— About this exercise —
From the records that follow, copy every line in which "mutant" appears.

— Supplied information —
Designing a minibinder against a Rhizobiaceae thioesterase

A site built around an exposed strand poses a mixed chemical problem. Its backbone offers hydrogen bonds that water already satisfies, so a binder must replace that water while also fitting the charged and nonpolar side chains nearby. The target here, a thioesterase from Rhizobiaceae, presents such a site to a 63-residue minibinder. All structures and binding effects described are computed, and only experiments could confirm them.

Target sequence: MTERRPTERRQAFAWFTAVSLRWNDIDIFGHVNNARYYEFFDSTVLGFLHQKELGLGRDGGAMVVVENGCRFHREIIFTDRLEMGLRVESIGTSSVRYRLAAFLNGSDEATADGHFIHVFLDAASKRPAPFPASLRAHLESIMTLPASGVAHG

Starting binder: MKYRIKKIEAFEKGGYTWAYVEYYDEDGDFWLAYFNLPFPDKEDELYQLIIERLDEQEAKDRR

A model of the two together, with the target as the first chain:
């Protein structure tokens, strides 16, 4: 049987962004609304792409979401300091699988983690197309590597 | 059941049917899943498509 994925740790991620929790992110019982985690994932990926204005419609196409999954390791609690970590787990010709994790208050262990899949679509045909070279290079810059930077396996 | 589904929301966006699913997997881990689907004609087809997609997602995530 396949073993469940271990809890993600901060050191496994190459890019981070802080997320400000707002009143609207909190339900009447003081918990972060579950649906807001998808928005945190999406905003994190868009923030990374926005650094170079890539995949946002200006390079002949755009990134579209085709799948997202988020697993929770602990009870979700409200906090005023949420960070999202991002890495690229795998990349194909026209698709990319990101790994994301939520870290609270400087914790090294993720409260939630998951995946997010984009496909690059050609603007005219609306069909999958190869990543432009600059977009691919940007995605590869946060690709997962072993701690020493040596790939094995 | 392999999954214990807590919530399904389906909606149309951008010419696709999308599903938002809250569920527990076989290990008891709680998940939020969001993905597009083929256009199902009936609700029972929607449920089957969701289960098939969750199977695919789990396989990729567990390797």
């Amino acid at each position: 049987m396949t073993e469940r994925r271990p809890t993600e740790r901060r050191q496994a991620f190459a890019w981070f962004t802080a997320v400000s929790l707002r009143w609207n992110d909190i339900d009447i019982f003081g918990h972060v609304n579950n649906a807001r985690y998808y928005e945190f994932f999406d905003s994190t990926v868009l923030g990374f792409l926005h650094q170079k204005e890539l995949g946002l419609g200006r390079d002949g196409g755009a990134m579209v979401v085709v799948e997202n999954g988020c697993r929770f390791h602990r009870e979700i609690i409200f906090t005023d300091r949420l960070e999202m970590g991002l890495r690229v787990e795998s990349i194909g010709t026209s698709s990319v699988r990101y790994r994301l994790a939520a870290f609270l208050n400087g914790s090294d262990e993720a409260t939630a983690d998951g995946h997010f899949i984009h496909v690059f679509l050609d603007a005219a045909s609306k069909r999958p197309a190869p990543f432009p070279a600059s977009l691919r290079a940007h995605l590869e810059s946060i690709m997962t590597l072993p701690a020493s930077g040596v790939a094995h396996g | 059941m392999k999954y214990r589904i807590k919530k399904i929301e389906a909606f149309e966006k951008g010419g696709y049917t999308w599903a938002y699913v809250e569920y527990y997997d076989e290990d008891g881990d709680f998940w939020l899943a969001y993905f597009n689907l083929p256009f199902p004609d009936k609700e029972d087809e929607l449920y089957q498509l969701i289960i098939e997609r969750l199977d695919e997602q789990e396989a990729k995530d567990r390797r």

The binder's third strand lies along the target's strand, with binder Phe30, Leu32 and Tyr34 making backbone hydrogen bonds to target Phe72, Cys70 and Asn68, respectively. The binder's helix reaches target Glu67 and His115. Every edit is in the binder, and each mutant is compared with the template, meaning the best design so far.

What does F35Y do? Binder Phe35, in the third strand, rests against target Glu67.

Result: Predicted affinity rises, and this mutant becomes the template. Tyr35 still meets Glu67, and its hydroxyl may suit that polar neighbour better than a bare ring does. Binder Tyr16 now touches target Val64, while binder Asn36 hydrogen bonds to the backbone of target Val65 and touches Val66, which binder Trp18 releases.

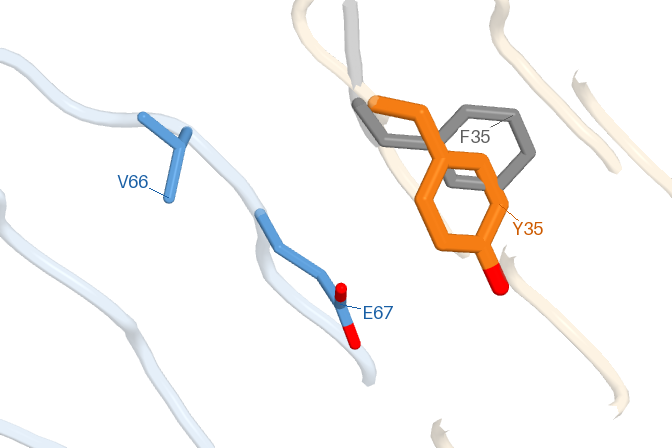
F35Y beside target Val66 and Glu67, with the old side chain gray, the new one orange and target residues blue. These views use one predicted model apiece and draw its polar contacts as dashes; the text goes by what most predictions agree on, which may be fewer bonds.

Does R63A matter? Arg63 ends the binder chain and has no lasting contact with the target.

— Reply —
The binder's third strand lies along the target's strand, with binder Phe30, Leu32 and Tyr34 making backbone hydrogen bonds to target Phe72, Cys70 and Asn68, respectively. The binder's helix reaches target Glu67 and His115. Every edit is in the binder, and each mutant is compared with the template, meaning the best design so far.
Result: Predicted affinity rises, and this mutant becomes the template. Tyr35 still meets Glu67, and its hydroxyl may suit that polar neighbour better than a bare ring does. Binder Tyr16 now touches target Val64, while binder Asn36 hydrogen bonds to the backbone of target Val65 and touches Val66, which binder Trp18 releases.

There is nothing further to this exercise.